_ENTRIES SUPPLIED_:
^^^^^^^^^^^^^^^^
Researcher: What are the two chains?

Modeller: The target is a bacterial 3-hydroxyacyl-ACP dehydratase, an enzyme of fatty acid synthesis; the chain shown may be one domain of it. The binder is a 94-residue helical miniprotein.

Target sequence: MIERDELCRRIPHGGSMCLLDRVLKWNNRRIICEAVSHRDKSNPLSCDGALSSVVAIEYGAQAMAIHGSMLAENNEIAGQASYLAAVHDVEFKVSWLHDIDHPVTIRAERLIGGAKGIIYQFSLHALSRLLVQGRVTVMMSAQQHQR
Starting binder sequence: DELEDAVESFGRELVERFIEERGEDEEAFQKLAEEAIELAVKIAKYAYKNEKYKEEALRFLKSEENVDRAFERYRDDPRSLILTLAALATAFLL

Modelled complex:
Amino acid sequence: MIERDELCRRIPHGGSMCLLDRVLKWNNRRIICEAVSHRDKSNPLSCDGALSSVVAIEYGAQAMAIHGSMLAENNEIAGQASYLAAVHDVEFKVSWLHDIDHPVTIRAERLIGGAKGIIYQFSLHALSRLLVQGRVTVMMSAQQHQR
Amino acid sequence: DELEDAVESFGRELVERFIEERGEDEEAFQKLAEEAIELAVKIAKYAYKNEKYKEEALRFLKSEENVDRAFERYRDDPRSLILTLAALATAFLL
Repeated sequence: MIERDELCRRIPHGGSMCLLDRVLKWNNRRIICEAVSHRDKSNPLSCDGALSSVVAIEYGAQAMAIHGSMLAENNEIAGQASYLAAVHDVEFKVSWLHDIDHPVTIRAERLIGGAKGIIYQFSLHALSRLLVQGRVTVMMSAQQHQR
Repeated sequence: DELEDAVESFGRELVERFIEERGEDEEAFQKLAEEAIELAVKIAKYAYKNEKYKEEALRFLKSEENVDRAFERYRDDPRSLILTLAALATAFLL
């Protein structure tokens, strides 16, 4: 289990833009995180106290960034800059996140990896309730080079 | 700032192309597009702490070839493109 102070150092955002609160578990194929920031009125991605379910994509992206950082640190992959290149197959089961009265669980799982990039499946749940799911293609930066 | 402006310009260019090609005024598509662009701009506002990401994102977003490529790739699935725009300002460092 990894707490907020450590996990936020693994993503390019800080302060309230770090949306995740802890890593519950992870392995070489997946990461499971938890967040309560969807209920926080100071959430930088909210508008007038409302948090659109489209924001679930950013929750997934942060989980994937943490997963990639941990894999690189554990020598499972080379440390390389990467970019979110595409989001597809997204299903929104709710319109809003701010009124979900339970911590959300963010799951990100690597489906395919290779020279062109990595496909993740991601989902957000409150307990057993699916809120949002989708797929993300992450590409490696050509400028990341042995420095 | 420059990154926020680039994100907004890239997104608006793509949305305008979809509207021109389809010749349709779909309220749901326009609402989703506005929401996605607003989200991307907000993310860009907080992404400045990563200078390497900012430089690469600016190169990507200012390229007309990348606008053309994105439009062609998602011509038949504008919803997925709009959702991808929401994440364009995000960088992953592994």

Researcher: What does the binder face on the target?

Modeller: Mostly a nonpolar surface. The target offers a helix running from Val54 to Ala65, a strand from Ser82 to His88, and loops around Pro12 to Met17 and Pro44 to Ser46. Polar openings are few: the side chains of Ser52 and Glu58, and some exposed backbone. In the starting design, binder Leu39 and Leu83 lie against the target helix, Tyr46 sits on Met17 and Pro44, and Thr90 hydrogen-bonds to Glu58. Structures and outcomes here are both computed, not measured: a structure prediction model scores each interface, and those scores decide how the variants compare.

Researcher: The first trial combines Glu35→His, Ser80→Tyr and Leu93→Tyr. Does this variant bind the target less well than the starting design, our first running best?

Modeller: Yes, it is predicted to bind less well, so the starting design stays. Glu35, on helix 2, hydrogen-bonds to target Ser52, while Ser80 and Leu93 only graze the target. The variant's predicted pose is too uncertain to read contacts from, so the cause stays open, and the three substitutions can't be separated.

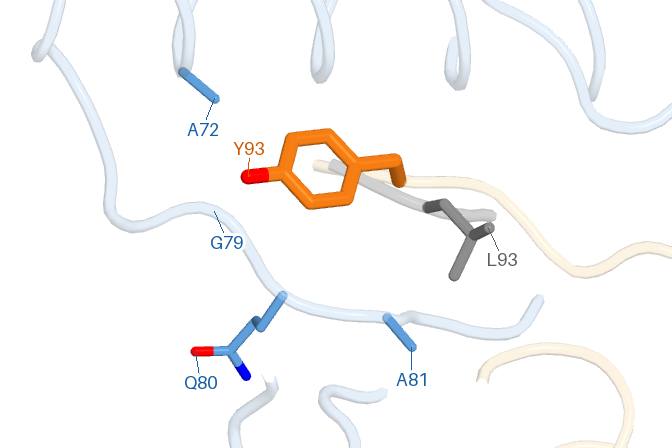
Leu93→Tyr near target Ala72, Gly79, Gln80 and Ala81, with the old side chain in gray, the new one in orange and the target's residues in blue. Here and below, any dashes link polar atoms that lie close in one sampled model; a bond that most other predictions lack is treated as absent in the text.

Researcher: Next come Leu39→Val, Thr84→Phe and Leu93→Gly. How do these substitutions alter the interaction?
^^^^^^^^^^^^^^^^
_EXERCISE PROMPT_: Select and copy every line of the listing with the word "side".

_REPLY TO THE EXERCISE_:
Modeller: Mostly a nonpolar surface. The target offers a helix running from Val54 to Ala65, a strand from Ser82 to His88, and loops around Pro12 to Met17 and Pro44 to Ser46. Polar openings are few: the side chains of Ser52 and Glu58, and some exposed backbone. In the starting design, binder Leu39 and Leu83 lie against the target helix, Tyr46 sits on Met17 and Pro44, and Thr90 hydrogen-bonds to Glu58. Structures and outcomes here are both computed, not measured: a structure prediction model scores each interface, and those scores decide how the variants compare.
Leu93→Tyr near target Ala72, Gly79, Gln80 and Ala81, with the old side chain in gray, the new one in orange and the target's residues in blue. Here and below, any dashes link polar atoms that lie close in one sampled model; a bond that most other predictions lack is treated as absent in the text.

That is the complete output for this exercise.